Let's assume I have the following random variable
$$p(Y) = \Phi\left(\frac{\Phi^{-1}(p)-\sqrt{\rho} Y}{\sqrt{1-\rho}}\right) \;\; \text{with} \;\ Y \sim N(0,1)$$ where $\Phi(\cdot)$ denotes the standard normal cumulative distribution function (cdf), $p$ is a probability and $\rho$ is a real number between $0$ and $1$. Hence, we now that $p(Y)$ is a non-linear, strictly decreasing, function of $Y$. Let's assume I want to square this random variable, for example during the computation of the variance, then we should write
$$p(Y)^2 = \left(\Phi\left(\frac{\Phi^{-1}(p)-\sqrt{\rho} Y}{\sqrt{1-\rho}}\right)\right)^2 = \left(\Phi\left(\frac{\Phi^{-1}(p)-\sqrt{\rho} Y}{\sqrt{1-\rho}}\right) \times \Phi\left(\frac{\Phi^{-1}(p)-\sqrt{\rho} Y}{\sqrt{1-\rho}}\right)\right) = \Phi^2\left(\frac{\Phi^{-1}(p)-\sqrt{\rho} Y}{\sqrt{1-\rho}}\right)$$
Does the last equality holds?
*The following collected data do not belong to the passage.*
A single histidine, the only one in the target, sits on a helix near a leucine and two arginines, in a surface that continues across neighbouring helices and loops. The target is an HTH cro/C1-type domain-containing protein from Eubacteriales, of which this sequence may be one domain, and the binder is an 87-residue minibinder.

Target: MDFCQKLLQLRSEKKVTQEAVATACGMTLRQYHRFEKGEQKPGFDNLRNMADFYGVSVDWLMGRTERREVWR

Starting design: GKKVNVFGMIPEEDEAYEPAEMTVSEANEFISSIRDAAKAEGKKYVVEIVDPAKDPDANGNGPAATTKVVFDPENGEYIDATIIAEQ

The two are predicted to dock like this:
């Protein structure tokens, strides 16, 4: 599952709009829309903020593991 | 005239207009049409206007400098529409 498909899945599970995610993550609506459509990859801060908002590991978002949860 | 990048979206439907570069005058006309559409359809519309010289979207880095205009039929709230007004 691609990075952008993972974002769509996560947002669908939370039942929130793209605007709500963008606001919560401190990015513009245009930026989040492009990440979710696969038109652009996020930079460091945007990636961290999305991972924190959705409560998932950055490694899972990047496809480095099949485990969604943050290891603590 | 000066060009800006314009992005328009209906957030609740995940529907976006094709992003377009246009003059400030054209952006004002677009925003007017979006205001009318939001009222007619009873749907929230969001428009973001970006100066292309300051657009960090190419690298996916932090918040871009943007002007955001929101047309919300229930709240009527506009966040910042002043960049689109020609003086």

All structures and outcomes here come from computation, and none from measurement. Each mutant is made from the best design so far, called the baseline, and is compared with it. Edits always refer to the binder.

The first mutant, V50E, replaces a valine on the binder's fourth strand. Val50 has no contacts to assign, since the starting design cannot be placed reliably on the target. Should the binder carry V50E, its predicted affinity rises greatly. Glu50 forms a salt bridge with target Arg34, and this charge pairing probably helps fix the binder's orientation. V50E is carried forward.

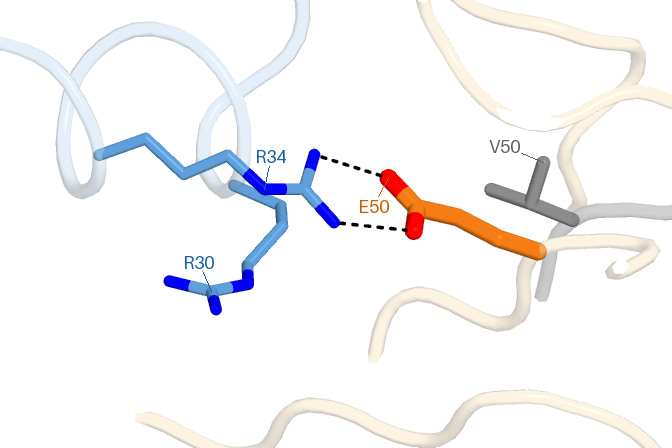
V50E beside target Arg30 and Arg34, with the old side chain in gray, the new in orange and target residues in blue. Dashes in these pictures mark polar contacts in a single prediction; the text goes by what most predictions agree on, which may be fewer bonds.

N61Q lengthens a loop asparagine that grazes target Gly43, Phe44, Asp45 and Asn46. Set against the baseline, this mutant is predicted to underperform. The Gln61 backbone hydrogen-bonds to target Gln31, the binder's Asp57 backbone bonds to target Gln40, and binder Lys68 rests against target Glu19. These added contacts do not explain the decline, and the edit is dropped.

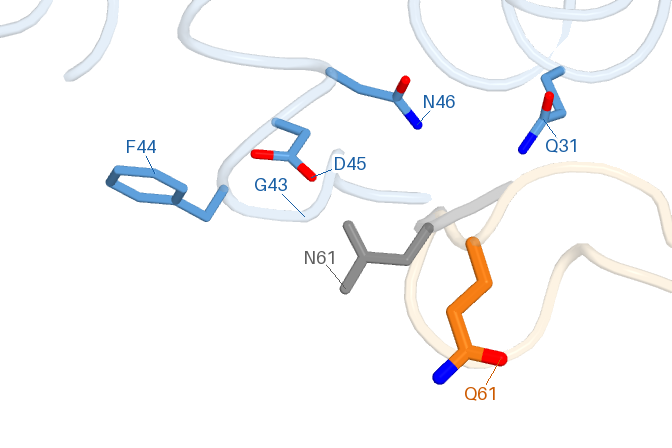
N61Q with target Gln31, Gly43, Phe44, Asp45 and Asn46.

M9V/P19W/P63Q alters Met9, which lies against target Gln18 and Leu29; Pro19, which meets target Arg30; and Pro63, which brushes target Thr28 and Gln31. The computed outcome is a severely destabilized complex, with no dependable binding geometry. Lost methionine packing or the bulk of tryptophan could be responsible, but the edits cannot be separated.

I have encountered this notation in some textbooks, but I am not really sure about its meaning and possible use in this setup. Can we talk about the squared normal cdf?
I feel the latter can become confusing, especially, when we note as $\Phi_2(\cdot)$ the standard normal bivariate.
Thank you in advance for your help on this!